14) No one is much moved by exhortations to the effect that they're just selfish and mean. First of all, it's rarely true, except in the case of Objectivists, and they don't care.
15) I don't care how mad you are -- I mean it. No name calling. Unless they call names first. Even then, it's polite to fire a warning shot across the bow.
Authoritarian (wanna-be) leaders control people in many different ways, but social control is one of the bigger and more successful ones. McArdle nips and barks at the members of the blogging community to keep them in line, defining the parameters of discourse and routinely forcing them to commit acts of public obeisance to her and to the public in general. She is the perpetual victim, as someone said recently, because by portraying herself as a victim she can portray her political opponents as victimizers, thereby harming their professional reputations and lowering the influence of liberal ideas in general. McArdle is nothing if not cunning. She (like us) is a Mean Girl, and through long observation and practice (unlike us, who bloomed late), she has perfected social control through manipulation and ritual social humiliations.

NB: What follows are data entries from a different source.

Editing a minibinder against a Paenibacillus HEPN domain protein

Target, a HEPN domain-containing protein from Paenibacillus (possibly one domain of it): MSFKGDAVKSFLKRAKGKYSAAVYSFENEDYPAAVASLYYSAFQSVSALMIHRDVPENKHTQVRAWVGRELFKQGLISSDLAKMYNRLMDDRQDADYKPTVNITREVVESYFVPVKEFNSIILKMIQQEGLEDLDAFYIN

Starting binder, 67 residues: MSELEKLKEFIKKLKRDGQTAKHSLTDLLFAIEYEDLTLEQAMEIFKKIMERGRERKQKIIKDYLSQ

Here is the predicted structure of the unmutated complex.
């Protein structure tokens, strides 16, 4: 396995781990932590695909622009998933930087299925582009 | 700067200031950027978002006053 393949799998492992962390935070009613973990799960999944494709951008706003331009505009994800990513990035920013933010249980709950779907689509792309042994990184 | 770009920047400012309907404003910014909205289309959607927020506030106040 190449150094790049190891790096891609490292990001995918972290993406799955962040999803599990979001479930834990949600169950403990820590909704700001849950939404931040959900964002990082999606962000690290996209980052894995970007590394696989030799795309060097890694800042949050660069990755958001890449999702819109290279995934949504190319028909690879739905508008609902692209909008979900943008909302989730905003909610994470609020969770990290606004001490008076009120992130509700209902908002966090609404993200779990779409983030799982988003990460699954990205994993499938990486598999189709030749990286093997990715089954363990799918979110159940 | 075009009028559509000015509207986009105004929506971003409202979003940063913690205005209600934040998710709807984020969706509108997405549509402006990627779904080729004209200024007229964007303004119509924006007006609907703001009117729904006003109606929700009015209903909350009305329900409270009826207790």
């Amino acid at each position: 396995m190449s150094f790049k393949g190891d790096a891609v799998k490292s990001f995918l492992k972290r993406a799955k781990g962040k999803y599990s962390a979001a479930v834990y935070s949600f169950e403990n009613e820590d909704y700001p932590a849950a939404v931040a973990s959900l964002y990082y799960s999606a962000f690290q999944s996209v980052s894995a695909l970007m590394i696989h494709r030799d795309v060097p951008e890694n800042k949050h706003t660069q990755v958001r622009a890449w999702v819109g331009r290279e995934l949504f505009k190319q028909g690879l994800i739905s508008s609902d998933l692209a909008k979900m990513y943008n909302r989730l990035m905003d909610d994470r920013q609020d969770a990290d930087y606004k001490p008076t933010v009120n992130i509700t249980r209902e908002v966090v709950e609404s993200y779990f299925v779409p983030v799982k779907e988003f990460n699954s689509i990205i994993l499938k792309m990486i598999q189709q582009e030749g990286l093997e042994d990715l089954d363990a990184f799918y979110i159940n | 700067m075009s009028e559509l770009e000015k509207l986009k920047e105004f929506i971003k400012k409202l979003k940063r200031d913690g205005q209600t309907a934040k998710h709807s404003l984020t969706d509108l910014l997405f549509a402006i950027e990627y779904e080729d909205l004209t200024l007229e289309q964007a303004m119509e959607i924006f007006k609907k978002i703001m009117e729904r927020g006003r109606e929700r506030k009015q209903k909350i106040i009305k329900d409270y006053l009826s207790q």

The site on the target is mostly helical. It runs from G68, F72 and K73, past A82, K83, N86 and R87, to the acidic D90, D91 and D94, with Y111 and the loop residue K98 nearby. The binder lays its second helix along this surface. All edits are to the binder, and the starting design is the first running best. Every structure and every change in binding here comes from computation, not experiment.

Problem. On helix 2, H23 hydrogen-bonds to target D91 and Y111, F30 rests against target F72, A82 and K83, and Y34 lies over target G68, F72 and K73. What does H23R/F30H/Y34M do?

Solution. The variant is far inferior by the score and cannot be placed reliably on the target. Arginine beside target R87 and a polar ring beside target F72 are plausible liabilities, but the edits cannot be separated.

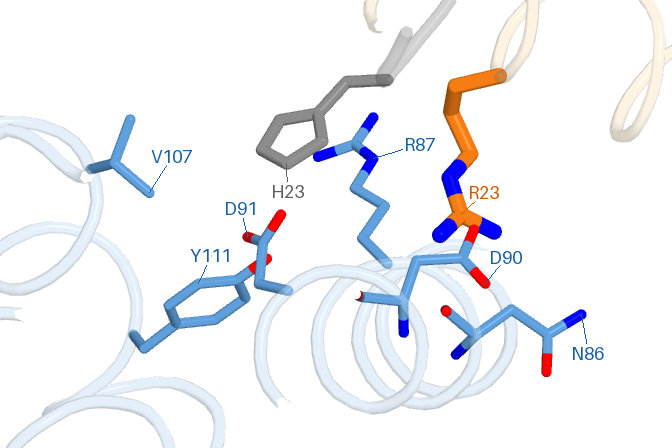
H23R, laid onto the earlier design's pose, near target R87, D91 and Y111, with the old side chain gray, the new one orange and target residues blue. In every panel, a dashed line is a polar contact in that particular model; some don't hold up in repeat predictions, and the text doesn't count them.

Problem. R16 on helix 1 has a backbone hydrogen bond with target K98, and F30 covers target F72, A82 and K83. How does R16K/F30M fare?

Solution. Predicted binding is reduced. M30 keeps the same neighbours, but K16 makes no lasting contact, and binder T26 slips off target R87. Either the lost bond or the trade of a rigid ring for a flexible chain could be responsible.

McArdle says that people should stick to criticizing her arguments and have nice, civil, bloodless discussion about (abstract) policy. If we were her we'd fervently want the same thing. But we are not her, nor are we her liberal strawmen who are shrill and hysterical, mindlessly angry and mean, and too weak to fight back.
As for McArdle's pleas to move on from the regretted past, let's see what Megan McArdle tells eveyone else to do: (With many, many thanks to Clever Pseudonym)
"Words have consequences, and I'm afraid I've no sympathy with those who complain about it. When you want to blather away into the ether, collecting the accolades and shunning the negative response, you're not advocating for speech to be free -- you're advocating for talk to be cheap."